Le nouveau camp, conçu à l’origine pour 2500 personnes (nombre de migrants présents en janvier 2016), sera constitué de 375 abris en bois chauffés, pouvant contenir chacun 4 personnes. 270 abris ont déjà été construits. Si les familles et enfants y sont désormais tous logés, certains migrants ont été provisoirement placés sous des tentes chauffées. Ils devront attendre que de nouvelles places soient créées, les abris en bois étant construits au rythme d’une vingtaine par jour. La construction a coûté 2,6 millions d’Euros à MSF, financé sur fonds propres.
Le camp ne sera pas géré par MSF mais par l’association UTOPIA 56, mandatée par la mairie. Il n’y aura pas de contrôle d’identité à l’entrée du camp, dont les entrées et sorties seront libres. Les associations locales et internationales qui ont fourni pendant des mois aide et assistance sur le camp de Basroch continueront à intervenir sur le nouveau site (distribution de nourriture, biens essentiels etc.). Elles participent en outre à l’amélioration de son aménagement, via la construction de structures communautaires (écoles, cuisines etc.).
« L'amélioration des conditions d'accueil des migrants était devenue une véritable urgence humanitaire.
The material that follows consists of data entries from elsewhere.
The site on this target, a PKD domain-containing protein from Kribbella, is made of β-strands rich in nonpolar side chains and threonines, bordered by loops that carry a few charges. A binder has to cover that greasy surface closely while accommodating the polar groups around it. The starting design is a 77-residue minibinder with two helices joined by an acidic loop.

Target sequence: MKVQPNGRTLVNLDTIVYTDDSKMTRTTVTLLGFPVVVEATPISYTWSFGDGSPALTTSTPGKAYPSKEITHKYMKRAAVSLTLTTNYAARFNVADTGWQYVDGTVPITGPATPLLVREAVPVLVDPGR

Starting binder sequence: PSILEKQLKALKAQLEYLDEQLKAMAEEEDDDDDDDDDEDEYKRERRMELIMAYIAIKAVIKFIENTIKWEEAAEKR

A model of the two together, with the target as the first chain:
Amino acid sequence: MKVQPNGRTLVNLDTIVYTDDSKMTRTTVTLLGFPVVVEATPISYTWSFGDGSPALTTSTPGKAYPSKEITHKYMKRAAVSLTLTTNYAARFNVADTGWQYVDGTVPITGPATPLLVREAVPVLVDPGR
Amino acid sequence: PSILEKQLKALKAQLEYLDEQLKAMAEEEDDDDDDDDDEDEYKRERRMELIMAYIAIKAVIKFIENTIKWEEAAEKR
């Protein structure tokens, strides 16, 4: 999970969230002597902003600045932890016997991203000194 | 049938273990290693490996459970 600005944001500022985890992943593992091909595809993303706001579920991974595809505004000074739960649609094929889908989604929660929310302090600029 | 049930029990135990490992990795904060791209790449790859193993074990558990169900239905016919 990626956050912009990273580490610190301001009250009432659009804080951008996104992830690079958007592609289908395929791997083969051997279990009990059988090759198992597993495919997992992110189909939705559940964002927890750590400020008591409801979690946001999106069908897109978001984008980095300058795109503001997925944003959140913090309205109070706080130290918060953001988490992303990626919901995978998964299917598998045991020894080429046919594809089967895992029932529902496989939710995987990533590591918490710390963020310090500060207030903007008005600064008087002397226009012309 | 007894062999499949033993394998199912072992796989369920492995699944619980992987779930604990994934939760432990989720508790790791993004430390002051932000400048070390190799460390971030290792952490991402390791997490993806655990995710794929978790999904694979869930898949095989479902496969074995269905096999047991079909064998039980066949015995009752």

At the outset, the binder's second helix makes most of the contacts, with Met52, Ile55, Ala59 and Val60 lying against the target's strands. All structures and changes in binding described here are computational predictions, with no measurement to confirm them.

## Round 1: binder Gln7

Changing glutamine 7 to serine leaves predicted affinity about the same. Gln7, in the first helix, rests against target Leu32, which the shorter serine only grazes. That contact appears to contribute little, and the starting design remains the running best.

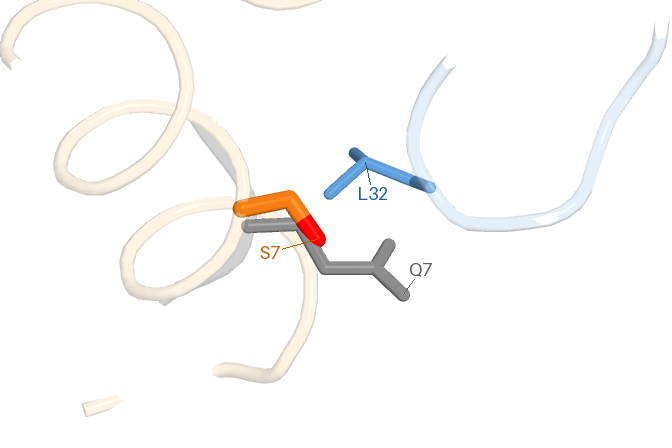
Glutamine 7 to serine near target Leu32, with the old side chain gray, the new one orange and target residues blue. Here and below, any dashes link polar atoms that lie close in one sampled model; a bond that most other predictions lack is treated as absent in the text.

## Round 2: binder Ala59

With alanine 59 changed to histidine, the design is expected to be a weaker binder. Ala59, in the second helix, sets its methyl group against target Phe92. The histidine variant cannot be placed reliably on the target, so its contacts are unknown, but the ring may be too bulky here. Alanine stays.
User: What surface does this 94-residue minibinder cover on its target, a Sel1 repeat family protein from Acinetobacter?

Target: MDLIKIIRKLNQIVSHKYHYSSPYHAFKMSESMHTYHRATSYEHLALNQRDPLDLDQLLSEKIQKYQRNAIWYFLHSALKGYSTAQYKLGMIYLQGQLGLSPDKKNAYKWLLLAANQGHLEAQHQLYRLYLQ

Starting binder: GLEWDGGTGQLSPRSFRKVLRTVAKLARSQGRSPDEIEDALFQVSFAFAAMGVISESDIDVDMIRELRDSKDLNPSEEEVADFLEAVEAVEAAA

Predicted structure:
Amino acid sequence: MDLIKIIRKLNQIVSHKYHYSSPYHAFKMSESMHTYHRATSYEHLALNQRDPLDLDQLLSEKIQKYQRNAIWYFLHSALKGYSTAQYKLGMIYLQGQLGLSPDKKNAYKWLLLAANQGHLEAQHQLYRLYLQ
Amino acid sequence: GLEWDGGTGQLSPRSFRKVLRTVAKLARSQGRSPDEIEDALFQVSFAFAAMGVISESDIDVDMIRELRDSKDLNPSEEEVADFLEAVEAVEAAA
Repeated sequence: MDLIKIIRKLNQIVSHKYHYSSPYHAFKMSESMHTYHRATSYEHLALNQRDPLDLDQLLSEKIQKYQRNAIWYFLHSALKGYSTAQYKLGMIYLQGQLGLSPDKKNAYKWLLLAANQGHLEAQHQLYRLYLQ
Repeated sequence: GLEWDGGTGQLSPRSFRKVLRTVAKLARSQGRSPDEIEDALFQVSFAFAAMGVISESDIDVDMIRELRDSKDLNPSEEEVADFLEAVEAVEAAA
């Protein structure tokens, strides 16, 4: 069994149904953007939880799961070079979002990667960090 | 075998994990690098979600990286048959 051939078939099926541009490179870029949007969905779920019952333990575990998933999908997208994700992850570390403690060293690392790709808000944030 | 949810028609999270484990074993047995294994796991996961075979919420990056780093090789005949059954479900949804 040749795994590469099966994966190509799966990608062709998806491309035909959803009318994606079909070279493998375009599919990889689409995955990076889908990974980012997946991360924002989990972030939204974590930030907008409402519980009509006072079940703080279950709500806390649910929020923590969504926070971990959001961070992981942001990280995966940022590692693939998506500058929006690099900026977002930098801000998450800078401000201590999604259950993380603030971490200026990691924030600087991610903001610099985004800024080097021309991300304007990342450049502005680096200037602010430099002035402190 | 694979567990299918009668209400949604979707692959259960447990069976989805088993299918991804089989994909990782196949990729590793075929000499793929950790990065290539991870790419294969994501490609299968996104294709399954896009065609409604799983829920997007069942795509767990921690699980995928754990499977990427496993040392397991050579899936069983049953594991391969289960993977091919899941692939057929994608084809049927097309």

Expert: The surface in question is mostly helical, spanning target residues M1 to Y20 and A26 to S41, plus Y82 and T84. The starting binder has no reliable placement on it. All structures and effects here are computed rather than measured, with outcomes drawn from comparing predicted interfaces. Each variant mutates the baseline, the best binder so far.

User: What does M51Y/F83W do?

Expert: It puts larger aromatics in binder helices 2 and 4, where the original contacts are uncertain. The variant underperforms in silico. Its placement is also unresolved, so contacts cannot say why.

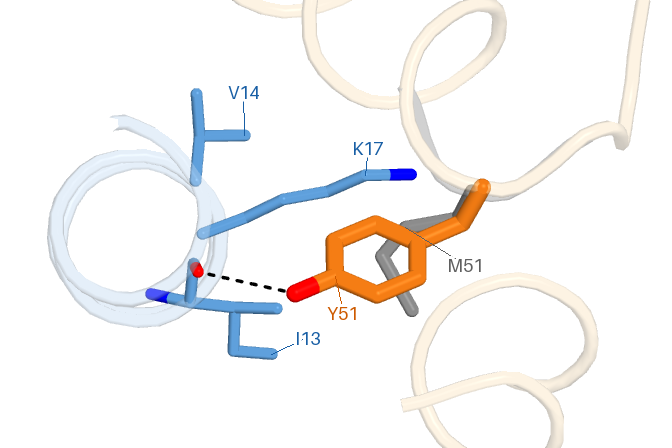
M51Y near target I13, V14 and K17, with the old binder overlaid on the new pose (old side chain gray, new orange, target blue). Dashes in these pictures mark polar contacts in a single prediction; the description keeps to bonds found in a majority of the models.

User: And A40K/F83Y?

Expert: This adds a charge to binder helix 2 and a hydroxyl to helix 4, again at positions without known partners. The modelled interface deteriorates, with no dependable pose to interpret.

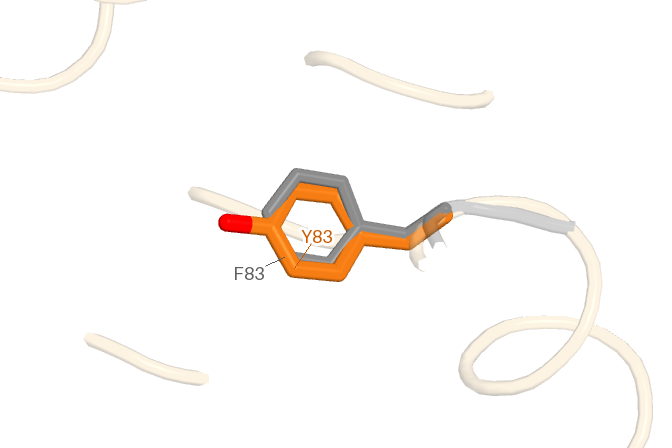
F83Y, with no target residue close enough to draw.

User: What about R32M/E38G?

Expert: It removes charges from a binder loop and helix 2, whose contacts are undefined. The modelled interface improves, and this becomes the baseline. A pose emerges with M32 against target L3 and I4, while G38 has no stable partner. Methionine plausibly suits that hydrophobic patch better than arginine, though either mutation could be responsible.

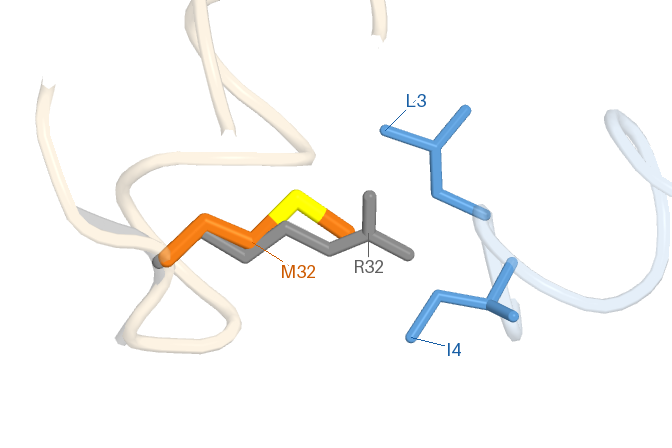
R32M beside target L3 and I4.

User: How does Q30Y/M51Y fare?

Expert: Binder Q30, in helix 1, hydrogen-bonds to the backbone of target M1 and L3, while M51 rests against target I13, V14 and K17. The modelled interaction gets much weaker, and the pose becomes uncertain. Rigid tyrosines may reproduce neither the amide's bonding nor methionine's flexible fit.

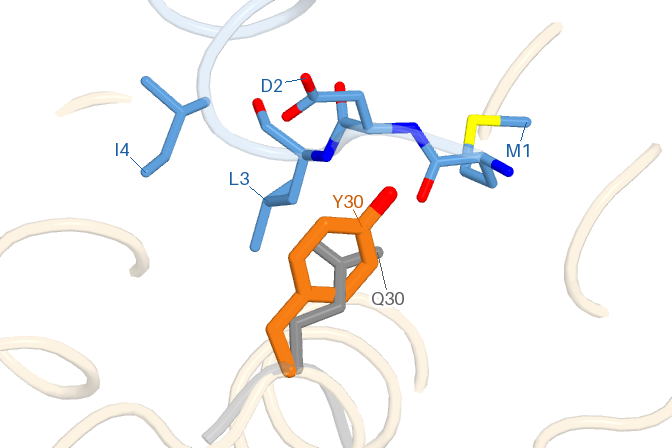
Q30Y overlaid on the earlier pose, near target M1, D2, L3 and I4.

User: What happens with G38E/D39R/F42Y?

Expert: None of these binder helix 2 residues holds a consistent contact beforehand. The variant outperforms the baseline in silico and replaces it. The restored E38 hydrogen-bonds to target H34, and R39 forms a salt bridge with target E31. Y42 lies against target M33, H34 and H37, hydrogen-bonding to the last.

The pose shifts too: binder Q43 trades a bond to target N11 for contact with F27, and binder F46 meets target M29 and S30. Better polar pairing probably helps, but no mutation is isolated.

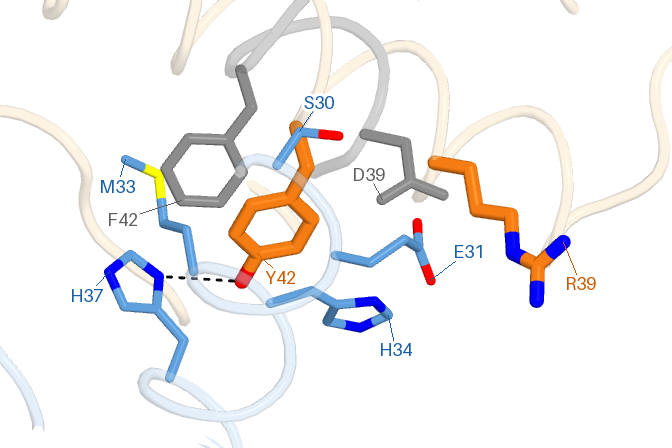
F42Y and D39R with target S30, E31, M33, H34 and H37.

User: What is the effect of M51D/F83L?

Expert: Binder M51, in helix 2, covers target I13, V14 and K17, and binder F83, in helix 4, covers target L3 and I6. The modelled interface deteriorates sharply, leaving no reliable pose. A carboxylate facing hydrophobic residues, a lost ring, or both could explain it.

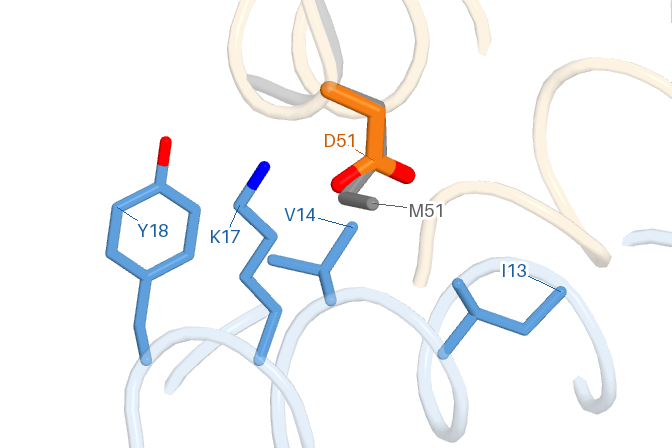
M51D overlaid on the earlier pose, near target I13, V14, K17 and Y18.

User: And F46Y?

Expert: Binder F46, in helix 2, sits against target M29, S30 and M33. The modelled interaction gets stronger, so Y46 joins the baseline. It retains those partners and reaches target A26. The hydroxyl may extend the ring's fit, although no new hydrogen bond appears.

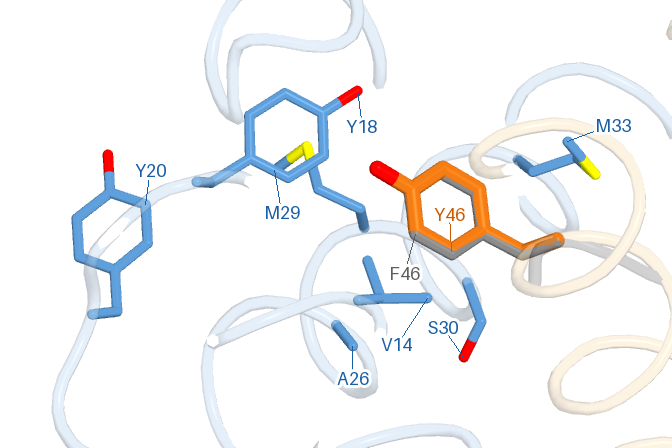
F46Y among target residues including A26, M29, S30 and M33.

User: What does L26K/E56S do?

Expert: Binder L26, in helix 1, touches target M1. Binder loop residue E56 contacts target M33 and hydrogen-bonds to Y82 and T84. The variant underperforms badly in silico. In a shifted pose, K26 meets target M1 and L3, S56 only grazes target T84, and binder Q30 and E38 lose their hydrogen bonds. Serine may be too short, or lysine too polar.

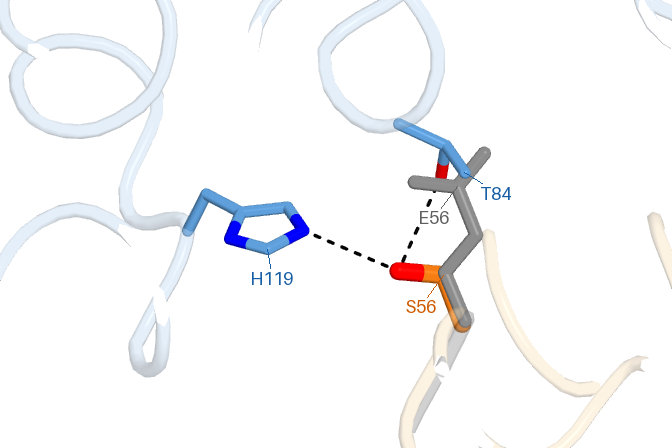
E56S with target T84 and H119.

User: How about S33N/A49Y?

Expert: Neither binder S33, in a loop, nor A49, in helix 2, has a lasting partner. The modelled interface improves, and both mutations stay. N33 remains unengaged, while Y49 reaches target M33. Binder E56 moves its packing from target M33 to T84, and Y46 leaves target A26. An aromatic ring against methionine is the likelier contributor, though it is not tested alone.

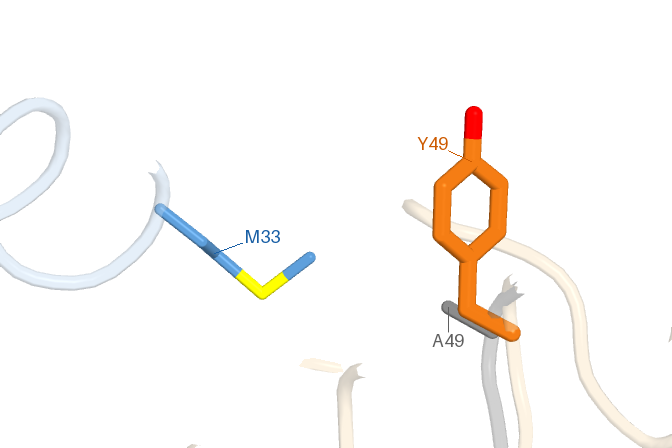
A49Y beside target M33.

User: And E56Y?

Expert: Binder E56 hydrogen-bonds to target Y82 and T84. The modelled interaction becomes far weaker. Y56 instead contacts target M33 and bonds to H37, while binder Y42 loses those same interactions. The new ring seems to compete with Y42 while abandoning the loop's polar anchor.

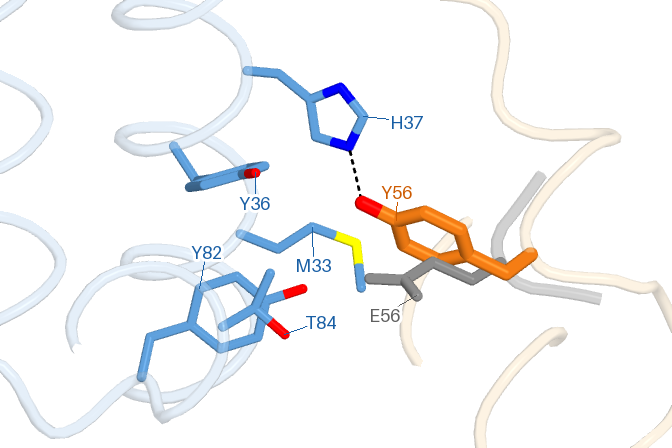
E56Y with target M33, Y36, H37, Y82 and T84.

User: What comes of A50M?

Elle est la seule réponse possible face au déni de réalité et d’assistance des pouvoirs publics, qui ne voulaient pas d’un nouveau camp et qui contestent toujours le bien fondé de son ouverture », dénonce André Jincq, responsable des programmes migrations à MSF. Il ajoute : « En Europe, la construction de camps humanitaires ne peut être qu’une solution provisoire pour les populations fuyant les zones de conflit ou d’instabilité ; les politiques et les pratiques en matière de migration doivent rompre avec les méthodes inhumaines employées aujourd'hui par de nombreux Etats censées dissuader des milliers de personne sans autre option de continuer leur exode ou de reconstruire leurs vies ».
Sur le nouveau camp, MSF se recentrera principalement sur ses activités médicales. La clinique mobile autrefois présente sur le Basroch a trouvé place dans un bâtiment dédié, en partenariat avec Médecins Du Monde, Gynécologues Sans Frontières et la Croix Rouge Française.